Questo compimento noi lo contempliamo già realizzato nei santi che chiamiamo «del cielo»: in quella «moltitudine immensa», di cui ci ha parlato l’Apocalisse, di uomini e donne che appunto si sono lasciati raggiungere dal dono di Dio e gli hanno permesso di portare un frutto abbondante nella loro vita.
La nostra fede ci dice che anche se essi non sono più parte di questa nostra vita, perché hanno raggiunto la pienezza della vita di Dio, non sono però lontani da noi: la «comunione dei santi», la comunione tra i credenti in questo mondo, non è separata dai santi che già vedono Dio «a faccia a faccia», e neppure dai defunti – che ricordiamo in modo particolare in questi giorni –, incamminati verso la pienezza della vita e della gloria di Dio.

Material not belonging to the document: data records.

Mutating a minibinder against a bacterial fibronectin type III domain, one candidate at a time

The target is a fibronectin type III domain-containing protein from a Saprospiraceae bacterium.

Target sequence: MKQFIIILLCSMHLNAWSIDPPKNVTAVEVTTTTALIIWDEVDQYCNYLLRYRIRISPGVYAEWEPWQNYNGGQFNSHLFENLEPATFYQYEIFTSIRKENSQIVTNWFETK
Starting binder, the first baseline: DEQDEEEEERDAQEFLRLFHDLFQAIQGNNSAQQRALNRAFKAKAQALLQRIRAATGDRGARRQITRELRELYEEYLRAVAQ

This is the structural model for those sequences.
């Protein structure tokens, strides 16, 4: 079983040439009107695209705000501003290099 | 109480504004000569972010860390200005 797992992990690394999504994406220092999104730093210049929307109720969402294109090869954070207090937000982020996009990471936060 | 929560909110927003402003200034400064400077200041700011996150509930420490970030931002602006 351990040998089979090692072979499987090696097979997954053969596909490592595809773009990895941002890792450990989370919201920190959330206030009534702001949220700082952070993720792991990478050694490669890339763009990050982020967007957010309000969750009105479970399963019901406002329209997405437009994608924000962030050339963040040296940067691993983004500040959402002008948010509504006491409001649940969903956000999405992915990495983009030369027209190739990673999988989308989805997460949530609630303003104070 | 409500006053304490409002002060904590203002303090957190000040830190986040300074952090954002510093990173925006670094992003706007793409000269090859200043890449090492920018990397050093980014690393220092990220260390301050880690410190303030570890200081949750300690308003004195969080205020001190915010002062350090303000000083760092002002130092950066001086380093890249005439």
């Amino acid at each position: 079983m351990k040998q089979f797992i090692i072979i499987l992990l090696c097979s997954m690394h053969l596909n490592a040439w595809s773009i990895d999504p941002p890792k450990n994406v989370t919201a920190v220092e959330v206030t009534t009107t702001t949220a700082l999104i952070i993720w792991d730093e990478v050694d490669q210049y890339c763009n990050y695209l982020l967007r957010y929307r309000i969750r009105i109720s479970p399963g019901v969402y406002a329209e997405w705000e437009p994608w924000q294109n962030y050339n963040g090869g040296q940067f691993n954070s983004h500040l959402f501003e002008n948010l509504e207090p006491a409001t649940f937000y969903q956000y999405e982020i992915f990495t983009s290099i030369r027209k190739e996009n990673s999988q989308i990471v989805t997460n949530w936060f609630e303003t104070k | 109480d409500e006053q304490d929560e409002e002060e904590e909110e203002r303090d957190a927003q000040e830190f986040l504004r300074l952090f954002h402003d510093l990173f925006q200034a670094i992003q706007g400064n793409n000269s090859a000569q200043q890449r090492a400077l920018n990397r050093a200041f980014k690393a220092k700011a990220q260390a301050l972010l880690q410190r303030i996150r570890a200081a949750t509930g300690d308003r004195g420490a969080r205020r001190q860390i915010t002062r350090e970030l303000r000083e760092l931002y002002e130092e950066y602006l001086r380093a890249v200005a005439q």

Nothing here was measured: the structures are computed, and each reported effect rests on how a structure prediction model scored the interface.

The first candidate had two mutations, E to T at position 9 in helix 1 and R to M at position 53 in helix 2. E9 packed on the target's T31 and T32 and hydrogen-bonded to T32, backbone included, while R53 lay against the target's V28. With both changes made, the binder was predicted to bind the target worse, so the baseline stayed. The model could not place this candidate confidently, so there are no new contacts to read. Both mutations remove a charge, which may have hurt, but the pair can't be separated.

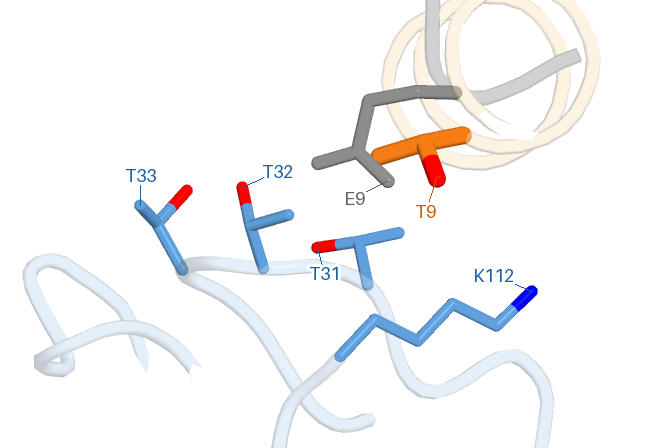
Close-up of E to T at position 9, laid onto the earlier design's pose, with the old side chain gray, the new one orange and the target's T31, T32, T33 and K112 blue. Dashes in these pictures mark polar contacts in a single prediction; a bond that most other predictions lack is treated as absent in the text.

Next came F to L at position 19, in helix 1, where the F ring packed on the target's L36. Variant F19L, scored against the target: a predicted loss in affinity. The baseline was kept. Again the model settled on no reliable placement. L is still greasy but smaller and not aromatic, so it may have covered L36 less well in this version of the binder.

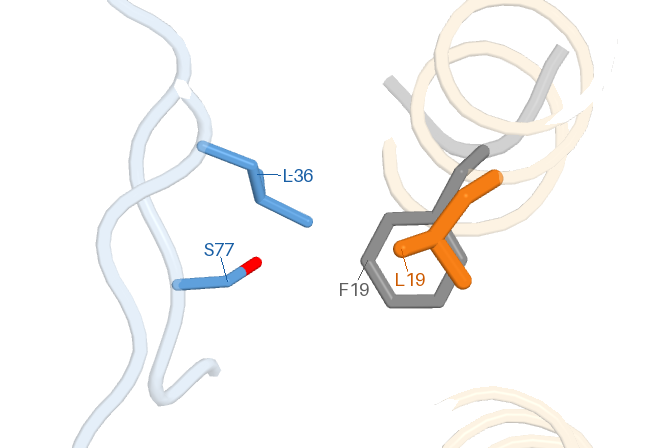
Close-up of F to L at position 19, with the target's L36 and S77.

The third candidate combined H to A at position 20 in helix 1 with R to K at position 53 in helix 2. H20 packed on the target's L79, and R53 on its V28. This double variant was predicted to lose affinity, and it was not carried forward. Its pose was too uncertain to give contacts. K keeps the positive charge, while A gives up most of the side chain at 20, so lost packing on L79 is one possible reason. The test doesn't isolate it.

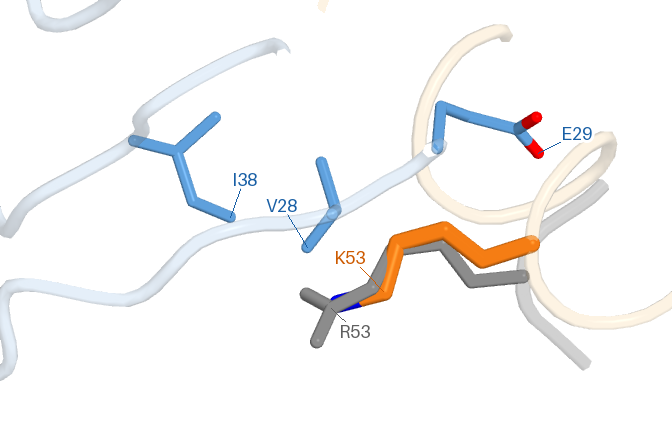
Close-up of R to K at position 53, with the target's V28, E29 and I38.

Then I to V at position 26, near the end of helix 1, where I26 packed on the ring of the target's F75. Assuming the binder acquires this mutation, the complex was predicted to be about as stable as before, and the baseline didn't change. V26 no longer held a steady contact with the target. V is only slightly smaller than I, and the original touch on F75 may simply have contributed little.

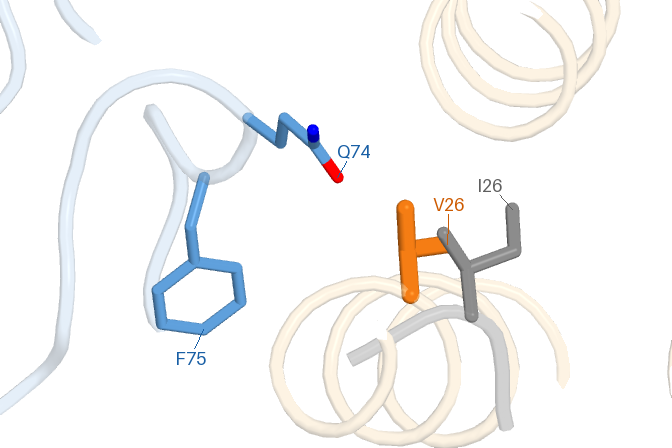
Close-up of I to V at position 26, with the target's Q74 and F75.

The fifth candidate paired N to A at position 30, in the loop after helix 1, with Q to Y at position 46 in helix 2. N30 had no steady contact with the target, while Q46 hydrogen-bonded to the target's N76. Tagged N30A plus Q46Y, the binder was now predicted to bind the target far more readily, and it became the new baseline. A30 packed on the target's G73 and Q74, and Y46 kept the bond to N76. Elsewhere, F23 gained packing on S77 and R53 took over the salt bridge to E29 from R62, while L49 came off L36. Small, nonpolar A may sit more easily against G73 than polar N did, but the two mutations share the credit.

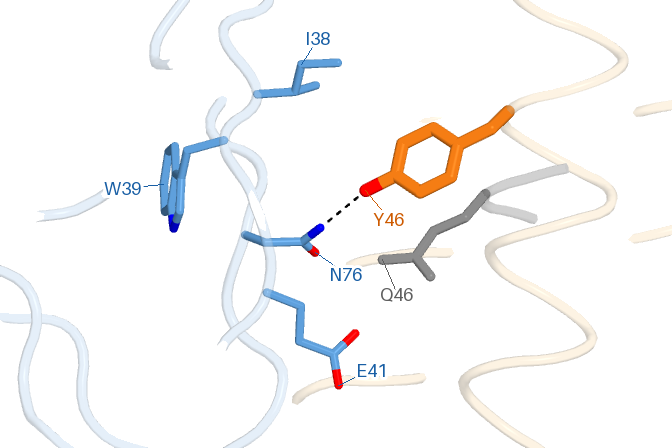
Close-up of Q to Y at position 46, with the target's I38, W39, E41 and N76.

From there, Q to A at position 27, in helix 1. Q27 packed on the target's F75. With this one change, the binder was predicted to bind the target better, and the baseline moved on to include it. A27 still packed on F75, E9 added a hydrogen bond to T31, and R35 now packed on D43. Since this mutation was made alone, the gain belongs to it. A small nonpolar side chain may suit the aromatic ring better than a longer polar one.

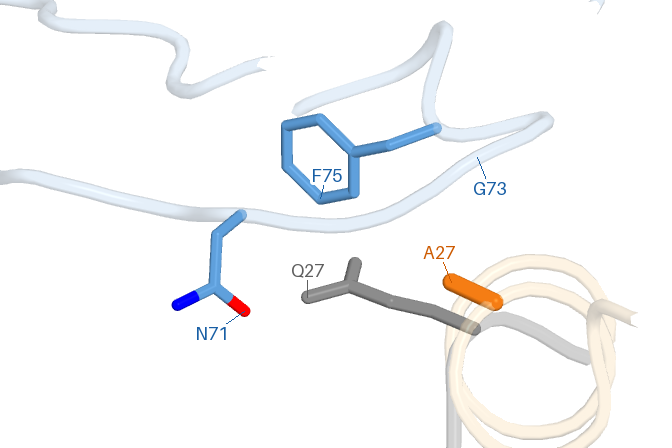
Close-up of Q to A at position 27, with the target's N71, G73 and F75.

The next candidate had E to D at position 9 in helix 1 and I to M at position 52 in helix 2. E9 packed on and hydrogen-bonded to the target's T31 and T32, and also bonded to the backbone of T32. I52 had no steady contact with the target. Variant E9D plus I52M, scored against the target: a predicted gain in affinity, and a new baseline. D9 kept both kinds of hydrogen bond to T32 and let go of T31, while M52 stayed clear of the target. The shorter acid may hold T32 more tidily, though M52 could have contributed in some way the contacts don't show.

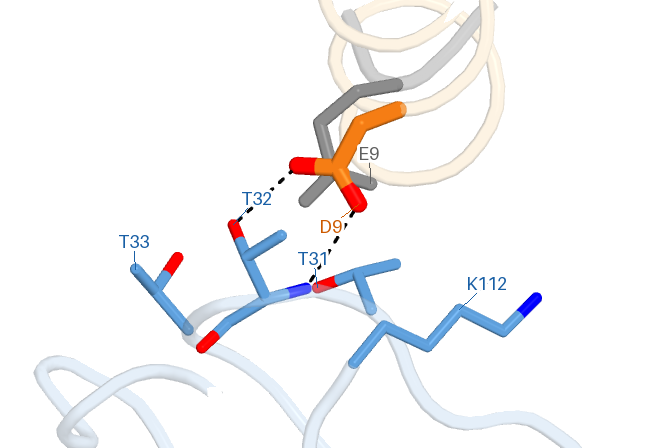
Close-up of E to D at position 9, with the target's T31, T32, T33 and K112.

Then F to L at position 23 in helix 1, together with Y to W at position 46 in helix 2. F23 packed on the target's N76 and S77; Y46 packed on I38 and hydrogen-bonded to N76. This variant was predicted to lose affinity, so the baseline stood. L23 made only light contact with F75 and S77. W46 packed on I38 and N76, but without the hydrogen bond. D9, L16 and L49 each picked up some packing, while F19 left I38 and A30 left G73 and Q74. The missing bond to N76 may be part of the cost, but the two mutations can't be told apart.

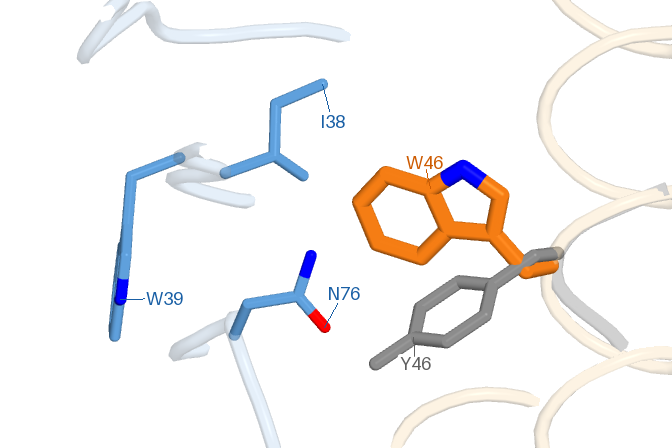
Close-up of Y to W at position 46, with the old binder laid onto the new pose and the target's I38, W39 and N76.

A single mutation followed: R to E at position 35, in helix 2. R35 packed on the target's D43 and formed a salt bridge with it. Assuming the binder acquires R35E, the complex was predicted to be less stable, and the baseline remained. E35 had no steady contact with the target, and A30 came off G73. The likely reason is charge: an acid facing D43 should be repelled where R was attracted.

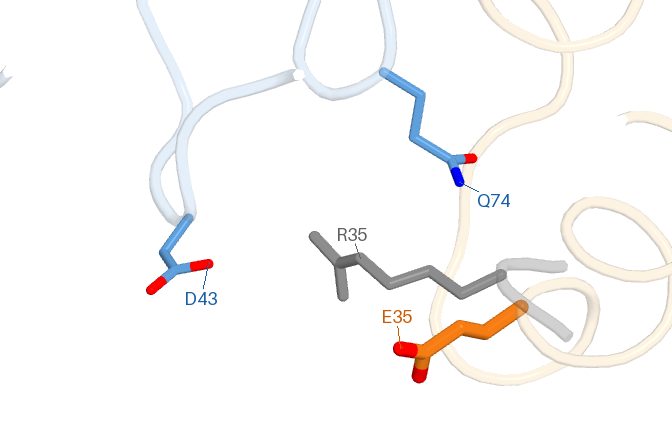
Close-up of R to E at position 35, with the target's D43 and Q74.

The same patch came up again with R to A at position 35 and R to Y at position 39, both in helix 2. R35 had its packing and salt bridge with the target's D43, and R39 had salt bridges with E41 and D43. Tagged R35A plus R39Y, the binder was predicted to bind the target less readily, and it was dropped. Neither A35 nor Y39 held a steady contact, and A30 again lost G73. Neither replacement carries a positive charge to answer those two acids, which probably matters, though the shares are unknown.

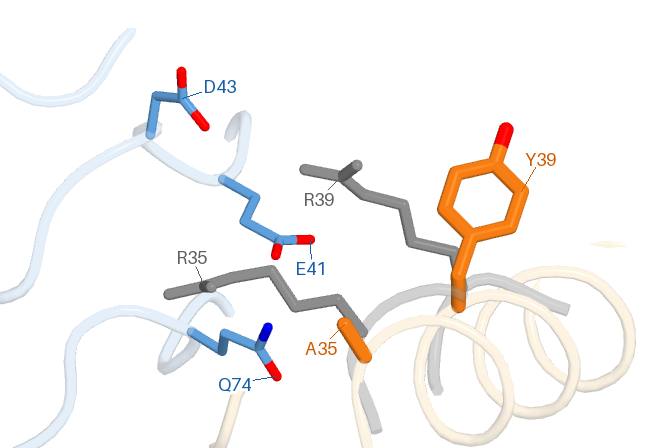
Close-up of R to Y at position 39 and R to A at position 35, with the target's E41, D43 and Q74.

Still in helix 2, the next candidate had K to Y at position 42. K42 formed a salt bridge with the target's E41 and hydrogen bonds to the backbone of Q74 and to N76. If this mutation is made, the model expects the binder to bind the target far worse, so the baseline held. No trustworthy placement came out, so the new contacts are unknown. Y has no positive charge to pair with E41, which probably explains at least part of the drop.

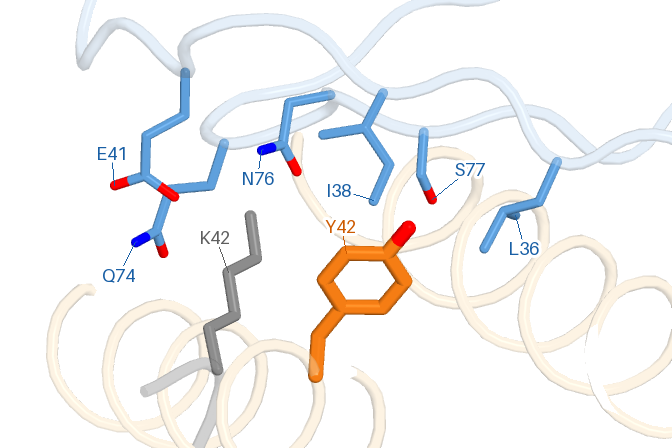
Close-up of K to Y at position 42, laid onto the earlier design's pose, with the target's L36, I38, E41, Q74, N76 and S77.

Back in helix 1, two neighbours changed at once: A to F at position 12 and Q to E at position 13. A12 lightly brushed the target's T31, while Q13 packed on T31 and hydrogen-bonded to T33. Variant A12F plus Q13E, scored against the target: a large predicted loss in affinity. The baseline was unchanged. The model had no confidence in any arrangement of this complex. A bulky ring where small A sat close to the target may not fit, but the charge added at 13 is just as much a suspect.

In passato, la familiarità tra quanti ancora vivono in questo mondo e chi già lo ha lasciato, incamminandosi verso la risurrezione e la vita piena, era espressa visibilmente anche dal fatto che i cimiteri erano intorno alle chiese: sicché, quando i cristiani si radunavano – ad esempio per la Messa domenicale – manifestando visibilmente il loro essere «comunione dei santi», si sentivano anche circondati dalla comunione misteriosa, ma vera, di quanti avevano già passato le soglie della morte.
Le nostre consuetudini sono cambiate, ma per i credenti non dovrebbe venire mai meno questa consapevolezza: siamo uniti a questa «moltitudine immensa» di santi, cioè di «salvati» nel sangue dell’Agnello, che sono per lo più nascosti e anonimi, ma che ci ricordano che la Pasqua del Signore è vittoriosa, ed è in attesa del suo pieno compimento, quando tutta la creazione sarà raccolta nella gioia e nella pace di Dio.

Viviamo dunque questa comunione: affidandoci all’intercessione e alla compagnia dei Santi, raccomandando a Dio i nostri cari defunti, crescendo nella comunione vicendevole, che è il segno più importante dell’amore di Dio, donato al mondo nel suo Figlio Gesù Cristo.